**Records for this exercise:**

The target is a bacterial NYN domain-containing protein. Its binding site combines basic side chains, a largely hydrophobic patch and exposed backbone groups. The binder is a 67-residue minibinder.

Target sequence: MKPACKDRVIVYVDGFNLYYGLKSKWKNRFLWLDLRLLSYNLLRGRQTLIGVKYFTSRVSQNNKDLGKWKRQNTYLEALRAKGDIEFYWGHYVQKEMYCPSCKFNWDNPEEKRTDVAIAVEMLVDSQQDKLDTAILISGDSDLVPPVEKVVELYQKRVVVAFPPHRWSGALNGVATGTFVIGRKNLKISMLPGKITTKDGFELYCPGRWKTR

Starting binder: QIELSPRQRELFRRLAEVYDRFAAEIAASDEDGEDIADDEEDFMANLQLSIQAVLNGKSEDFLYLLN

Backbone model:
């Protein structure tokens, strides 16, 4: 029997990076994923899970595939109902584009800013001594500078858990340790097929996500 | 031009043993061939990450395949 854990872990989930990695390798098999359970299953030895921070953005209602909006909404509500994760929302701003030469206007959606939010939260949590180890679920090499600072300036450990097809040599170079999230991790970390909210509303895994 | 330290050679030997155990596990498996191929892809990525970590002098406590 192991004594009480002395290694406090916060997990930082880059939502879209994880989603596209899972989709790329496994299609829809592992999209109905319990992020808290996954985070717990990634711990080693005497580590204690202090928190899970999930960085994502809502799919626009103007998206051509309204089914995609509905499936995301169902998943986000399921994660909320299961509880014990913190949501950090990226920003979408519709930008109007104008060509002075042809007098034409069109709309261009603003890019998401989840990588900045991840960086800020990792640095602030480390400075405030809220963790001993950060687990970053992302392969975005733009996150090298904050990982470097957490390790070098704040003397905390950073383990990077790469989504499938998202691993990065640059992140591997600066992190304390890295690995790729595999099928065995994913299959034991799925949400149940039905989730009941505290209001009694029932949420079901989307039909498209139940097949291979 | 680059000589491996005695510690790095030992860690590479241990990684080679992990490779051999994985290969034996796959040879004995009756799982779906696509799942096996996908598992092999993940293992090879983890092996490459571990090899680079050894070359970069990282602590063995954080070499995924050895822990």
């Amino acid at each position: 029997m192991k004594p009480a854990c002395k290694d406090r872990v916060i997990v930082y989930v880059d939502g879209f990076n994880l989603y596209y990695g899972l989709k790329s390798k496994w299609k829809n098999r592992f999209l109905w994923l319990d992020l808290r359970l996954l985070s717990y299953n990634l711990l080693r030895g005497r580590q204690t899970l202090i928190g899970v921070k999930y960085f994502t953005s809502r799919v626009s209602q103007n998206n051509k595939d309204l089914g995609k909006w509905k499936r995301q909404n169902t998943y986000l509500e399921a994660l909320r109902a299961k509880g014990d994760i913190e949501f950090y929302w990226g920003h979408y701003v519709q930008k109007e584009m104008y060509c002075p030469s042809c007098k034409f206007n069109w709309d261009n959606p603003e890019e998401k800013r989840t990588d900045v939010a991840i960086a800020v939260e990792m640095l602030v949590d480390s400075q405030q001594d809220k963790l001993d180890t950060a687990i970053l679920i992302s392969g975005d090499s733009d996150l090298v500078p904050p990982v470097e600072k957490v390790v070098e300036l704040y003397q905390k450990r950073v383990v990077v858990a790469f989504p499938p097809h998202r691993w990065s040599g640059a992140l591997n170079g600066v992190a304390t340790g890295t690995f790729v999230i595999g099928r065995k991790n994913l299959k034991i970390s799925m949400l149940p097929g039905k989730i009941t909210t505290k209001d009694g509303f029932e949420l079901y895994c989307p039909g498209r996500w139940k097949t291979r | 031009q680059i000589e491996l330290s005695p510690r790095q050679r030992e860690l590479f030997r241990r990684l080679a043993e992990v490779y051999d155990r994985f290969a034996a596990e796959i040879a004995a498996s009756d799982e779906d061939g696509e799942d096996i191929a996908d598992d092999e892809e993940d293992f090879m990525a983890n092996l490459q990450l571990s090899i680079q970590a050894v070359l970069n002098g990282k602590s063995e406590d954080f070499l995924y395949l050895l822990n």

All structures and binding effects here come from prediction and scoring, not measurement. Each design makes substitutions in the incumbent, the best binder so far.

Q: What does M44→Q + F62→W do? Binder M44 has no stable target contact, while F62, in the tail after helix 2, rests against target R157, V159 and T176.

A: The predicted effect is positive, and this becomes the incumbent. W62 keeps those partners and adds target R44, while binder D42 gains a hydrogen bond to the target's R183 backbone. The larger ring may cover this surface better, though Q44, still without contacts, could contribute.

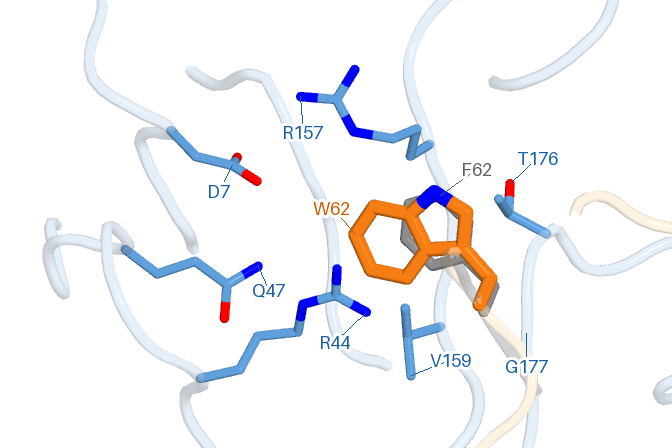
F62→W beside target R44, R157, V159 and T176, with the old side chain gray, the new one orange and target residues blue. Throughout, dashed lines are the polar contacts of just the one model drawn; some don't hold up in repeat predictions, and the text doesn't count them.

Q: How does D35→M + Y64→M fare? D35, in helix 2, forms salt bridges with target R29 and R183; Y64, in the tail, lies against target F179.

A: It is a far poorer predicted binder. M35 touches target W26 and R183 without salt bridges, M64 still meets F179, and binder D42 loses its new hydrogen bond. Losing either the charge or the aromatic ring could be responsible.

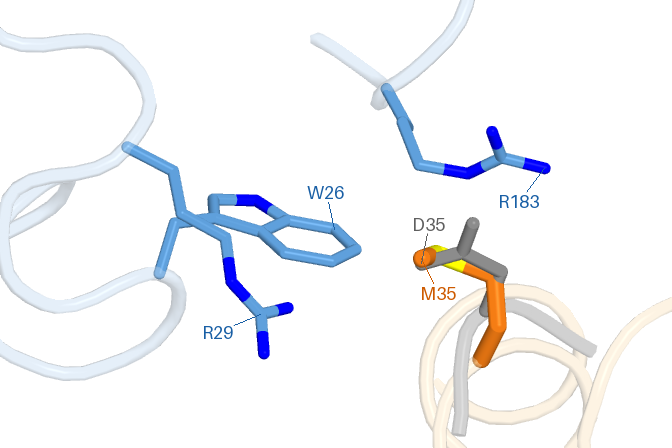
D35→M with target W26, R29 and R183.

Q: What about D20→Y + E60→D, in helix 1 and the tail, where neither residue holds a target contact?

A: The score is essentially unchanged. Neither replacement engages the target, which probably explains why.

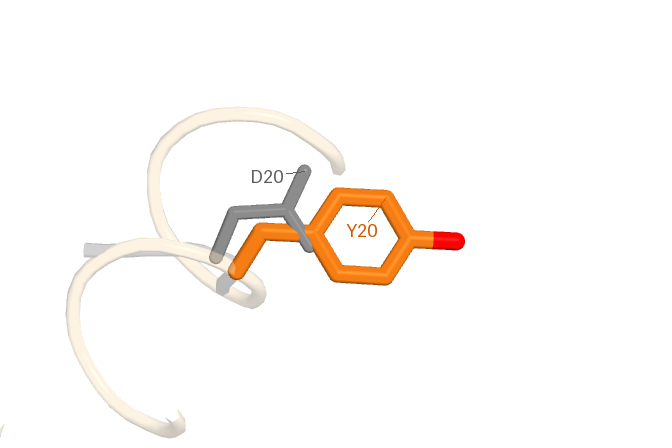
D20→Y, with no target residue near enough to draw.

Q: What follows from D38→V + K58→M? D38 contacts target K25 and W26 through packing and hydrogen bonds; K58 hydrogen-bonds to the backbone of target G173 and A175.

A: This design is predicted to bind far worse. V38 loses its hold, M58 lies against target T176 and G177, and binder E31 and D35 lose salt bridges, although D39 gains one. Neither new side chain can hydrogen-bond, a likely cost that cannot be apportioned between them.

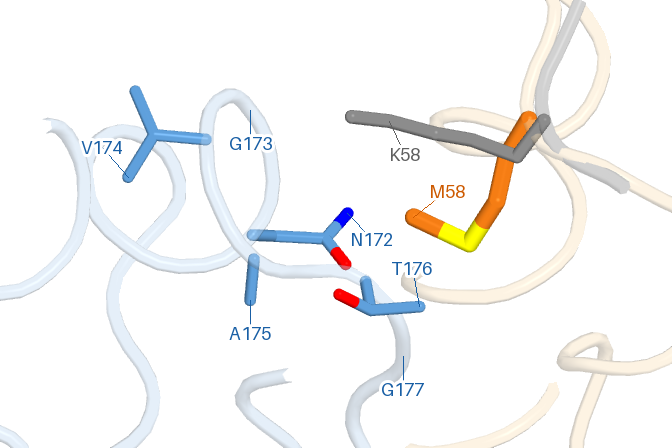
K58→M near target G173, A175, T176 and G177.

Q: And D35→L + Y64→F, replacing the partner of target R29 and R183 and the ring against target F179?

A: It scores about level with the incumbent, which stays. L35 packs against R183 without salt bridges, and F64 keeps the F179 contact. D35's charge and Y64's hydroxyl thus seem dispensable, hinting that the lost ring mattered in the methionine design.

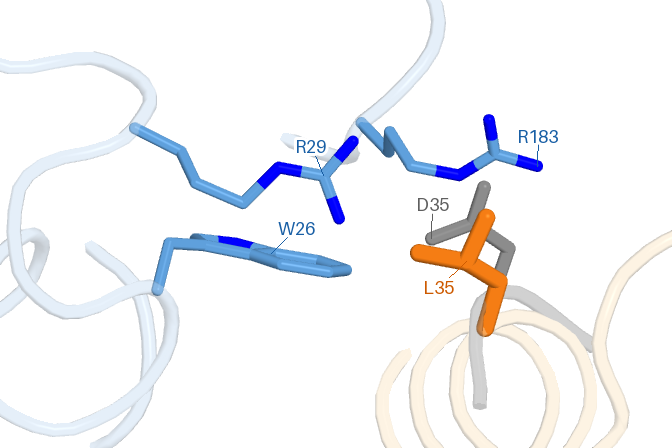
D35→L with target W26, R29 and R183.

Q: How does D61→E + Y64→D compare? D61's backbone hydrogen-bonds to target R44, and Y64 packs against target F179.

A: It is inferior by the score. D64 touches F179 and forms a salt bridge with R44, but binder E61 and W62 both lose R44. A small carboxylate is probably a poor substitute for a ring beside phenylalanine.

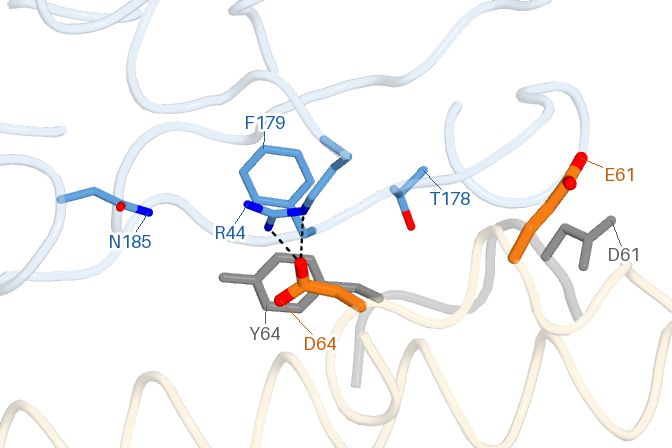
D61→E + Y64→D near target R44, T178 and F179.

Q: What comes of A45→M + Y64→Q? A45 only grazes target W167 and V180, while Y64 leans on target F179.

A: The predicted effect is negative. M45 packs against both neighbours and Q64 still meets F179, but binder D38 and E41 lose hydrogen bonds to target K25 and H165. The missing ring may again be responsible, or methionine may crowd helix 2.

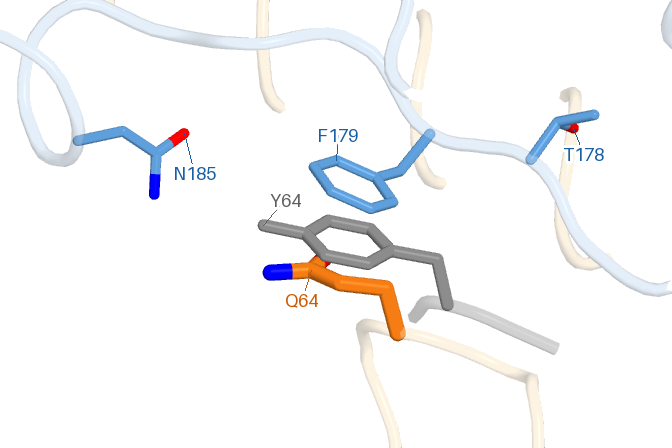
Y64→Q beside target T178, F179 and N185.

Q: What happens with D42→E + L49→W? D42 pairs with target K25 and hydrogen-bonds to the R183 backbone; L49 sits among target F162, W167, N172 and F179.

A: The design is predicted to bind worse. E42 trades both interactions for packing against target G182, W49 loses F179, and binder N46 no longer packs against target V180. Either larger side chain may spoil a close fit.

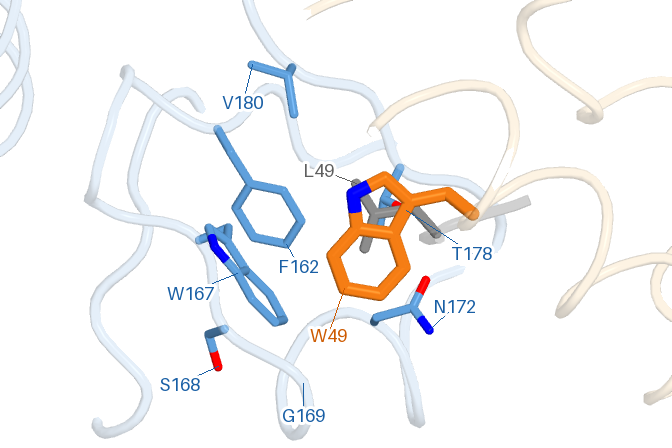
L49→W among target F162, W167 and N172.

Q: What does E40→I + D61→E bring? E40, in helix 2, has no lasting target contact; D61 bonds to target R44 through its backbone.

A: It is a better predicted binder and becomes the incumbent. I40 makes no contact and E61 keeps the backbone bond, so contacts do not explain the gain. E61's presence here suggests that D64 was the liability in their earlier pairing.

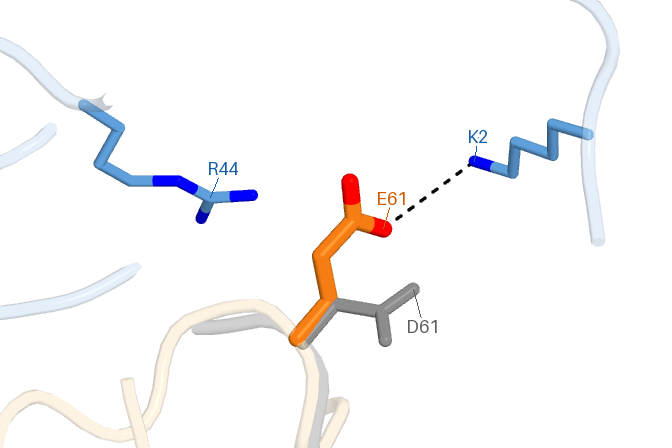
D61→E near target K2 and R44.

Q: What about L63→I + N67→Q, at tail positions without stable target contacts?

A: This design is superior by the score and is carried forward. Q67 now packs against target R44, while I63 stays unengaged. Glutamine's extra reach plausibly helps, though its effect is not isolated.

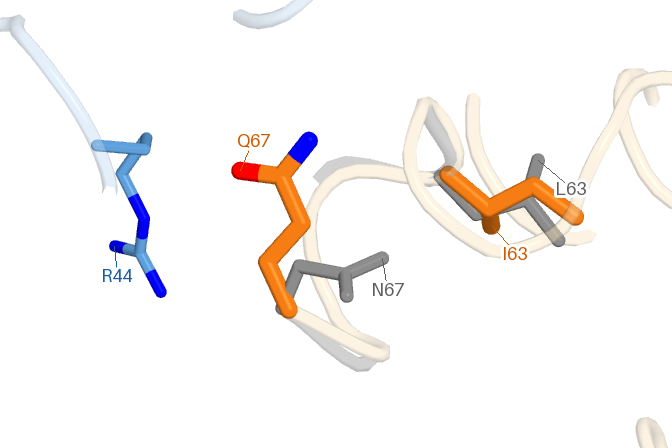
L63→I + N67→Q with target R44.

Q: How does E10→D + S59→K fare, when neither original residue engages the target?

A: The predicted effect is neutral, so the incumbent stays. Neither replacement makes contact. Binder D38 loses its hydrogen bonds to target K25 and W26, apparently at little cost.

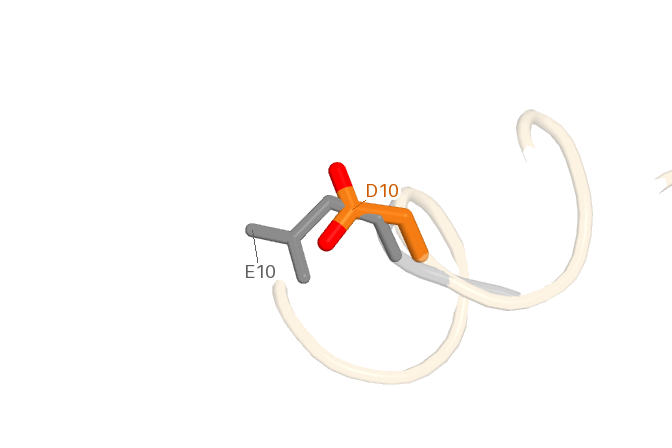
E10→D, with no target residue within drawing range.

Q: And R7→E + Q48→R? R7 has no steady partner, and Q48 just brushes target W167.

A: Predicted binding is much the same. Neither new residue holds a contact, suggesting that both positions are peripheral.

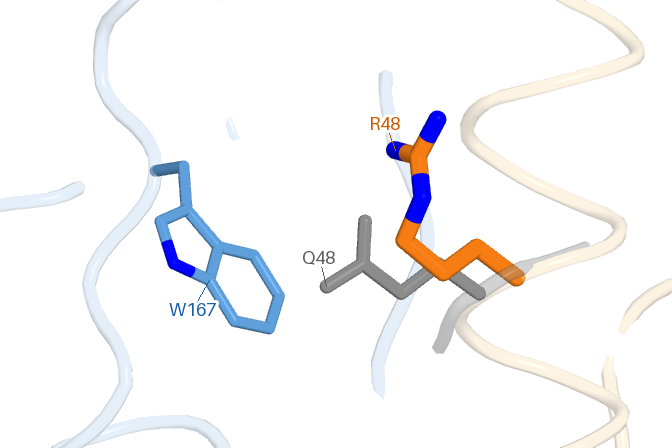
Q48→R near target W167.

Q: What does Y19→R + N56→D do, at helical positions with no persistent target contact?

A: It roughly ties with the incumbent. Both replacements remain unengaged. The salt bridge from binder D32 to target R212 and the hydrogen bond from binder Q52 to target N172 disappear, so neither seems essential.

**Work to complete:** Every line from the data above that contains "charge" must appear in the answer.

**Exercise response:**
A: It is a far poorer predicted binder. M35 touches target W26 and R183 without salt bridges, M64 still meets F179, and binder D42 loses its new hydrogen bond. Losing either the charge or the aromatic ring could be responsible.
A: It scores about level with the incumbent, which stays. L35 packs against R183 without salt bridges, and F64 keeps the F179 contact. D35's charge and Y64's hydroxyl thus seem dispensable, hinting that the lost ring mattered in the methionine design.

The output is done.